European Case Law Identifier: ECLI:AT:OGH0002:2006:0020OB00262.06B.1130.000

 

Spruch:

Die Revisionen beider Parteien sowie der Rekurs der beklagten Partei werden zurückgewiesen.

Die klagende Partei hat die Kosten ihrer Rekurs‑ und Revisionsbeantwortung selbst zu tragen.

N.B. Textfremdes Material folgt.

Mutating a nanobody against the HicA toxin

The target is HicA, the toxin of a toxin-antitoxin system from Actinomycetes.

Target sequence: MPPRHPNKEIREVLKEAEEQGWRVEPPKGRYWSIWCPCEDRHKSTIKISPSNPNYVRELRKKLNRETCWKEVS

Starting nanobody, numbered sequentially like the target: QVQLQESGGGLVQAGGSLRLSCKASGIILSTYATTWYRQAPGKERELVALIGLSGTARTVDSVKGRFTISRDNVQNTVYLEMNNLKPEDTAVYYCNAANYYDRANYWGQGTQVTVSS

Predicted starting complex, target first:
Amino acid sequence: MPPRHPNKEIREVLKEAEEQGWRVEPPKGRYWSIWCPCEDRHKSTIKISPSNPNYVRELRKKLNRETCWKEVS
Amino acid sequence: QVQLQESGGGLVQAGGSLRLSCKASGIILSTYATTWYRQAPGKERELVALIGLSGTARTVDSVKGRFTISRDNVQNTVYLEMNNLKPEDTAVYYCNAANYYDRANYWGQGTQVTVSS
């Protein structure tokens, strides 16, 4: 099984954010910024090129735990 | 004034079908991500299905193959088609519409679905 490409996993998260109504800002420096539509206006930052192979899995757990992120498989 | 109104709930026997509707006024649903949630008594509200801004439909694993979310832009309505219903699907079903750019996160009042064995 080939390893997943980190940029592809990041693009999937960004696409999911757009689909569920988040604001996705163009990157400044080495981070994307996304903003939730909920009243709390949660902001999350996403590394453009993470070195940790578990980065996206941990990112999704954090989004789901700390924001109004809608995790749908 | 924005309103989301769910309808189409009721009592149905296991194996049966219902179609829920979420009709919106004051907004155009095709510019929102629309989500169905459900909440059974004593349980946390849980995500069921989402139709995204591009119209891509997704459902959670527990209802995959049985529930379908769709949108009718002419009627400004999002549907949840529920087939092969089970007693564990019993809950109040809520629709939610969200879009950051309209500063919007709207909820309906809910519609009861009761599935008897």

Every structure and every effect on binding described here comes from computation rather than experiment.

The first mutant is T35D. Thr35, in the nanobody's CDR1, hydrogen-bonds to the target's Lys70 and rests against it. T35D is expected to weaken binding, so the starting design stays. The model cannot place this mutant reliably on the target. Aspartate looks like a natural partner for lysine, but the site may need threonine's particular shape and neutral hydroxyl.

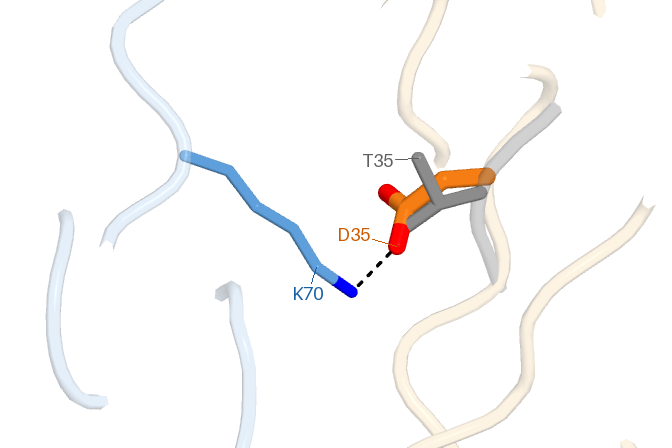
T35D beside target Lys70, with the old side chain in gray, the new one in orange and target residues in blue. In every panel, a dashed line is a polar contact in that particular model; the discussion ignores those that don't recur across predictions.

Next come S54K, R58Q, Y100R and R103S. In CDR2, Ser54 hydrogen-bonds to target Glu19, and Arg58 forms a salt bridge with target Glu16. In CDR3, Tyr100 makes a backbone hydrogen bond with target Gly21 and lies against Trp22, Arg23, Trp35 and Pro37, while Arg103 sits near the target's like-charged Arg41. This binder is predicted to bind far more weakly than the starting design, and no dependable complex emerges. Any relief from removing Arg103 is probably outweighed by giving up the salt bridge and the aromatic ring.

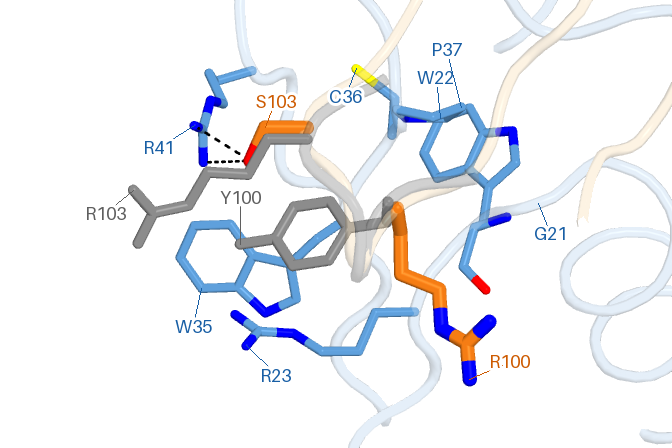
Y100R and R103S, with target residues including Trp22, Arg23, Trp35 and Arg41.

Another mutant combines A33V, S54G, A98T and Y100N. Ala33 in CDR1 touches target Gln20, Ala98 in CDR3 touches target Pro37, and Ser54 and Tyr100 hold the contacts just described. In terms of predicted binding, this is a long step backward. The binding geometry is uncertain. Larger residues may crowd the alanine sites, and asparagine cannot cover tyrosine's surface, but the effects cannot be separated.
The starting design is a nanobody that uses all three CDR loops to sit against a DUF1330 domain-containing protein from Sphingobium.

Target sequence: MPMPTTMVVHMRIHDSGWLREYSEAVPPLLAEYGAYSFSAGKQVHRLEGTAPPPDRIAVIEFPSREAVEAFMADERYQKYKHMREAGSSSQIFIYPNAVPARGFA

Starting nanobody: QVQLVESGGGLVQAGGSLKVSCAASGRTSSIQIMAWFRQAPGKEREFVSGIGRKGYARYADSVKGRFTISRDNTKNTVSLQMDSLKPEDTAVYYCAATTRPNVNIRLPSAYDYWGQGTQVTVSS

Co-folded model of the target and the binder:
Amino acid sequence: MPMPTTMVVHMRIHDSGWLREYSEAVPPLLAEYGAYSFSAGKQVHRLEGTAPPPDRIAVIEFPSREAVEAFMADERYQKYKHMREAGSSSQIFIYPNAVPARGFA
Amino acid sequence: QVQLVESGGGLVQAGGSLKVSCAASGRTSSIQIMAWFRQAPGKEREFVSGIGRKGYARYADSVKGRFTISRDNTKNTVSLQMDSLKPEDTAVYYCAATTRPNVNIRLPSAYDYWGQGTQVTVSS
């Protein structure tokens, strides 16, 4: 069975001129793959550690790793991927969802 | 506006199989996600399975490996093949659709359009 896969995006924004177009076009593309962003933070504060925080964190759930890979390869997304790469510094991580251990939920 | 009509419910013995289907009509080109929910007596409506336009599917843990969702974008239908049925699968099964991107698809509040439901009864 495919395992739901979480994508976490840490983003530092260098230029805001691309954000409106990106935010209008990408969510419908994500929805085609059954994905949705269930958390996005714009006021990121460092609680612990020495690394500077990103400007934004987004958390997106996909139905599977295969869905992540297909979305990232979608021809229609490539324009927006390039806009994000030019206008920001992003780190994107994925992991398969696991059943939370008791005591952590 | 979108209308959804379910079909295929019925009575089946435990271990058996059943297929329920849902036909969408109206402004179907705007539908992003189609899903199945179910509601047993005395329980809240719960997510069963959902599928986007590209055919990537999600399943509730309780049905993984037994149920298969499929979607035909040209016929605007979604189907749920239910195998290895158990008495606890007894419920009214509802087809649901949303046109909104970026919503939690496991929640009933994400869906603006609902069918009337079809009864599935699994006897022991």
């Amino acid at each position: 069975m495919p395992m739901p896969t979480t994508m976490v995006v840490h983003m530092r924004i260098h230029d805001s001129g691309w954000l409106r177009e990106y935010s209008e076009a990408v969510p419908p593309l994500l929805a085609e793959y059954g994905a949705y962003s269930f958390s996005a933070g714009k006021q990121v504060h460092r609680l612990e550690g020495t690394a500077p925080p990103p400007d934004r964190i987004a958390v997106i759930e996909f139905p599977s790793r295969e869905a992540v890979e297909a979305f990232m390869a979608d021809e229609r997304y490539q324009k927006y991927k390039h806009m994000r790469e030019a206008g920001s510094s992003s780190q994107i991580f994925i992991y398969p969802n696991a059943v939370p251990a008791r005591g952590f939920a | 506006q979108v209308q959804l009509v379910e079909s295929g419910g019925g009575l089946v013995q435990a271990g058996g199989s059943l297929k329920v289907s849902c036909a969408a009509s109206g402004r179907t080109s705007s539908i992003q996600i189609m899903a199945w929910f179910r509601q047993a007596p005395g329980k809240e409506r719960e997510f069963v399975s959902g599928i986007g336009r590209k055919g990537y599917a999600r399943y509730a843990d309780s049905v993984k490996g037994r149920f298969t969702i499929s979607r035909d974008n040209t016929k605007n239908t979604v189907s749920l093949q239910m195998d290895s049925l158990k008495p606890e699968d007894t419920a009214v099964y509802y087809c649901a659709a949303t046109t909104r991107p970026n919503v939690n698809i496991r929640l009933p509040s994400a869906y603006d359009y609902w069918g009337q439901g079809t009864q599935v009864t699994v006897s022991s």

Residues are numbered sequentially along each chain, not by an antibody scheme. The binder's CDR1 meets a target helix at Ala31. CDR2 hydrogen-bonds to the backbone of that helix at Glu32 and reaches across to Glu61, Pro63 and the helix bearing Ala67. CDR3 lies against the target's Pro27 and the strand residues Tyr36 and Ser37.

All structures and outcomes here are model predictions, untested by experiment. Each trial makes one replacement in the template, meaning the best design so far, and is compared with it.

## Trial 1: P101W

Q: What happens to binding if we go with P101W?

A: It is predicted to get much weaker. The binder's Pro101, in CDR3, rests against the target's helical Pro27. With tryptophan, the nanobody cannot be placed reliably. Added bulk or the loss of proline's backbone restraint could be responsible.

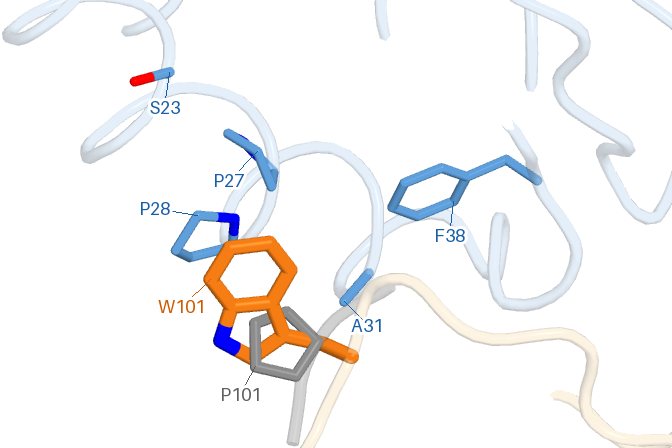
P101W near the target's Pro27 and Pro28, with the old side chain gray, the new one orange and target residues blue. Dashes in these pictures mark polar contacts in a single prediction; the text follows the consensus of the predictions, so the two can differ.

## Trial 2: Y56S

Die klagende Partei ist schuldig, der beklagten Partei zu Handen ihres Vertreters binnen 14 Tagen die mit EUR 1.252,26 (hierin enthalten EUR 208,71 Umsatzsteuer) bestimmten Kosten der Revisionsbeantwortung zu ersetzen.

Text

Begründung

Die beklagte Partei betreibt ua das Wiener U‑Bahnnetz, zu dem auch die U‑6‑Station Gumpendorfer Straße gehört. Auf der Linie U 6 verkehren einerseits sog „gemischte Züge" und andererseits „neue Züge". Die „gemischten Züge" bestehen aus insgesamt fünf Wagen, wobei vorne zwei Wagen älterer Bauart („E 6" und „C 6"), in der Mitte ein Wagen neuer Bauart („T") und hinten wieder zwei Wagen älterer Bauart („C 6") angeordnet sind. Die „neuen Züge" bestehen ausschließlich aus vier Wagen neuer Bauart („T"). Bei den alten Wagen besteht im Türbereich ein Freiraum von rund 50 bis 60 cm. Dort kann ein Mensch „unter Streifung der Bahnsteigkante beim Aussteigen herunterfallen". Bei den neuen Wagen ist dies aufgrund des geringen Abstandes zwischen Wagen und Bahnsteigkante nicht möglich. Im Kuppelraum zwischen den Wagen ist sowohl bei den „gemischten Zügen" als auch bei den „neuen Zügen" ein Herunterfallen möglich.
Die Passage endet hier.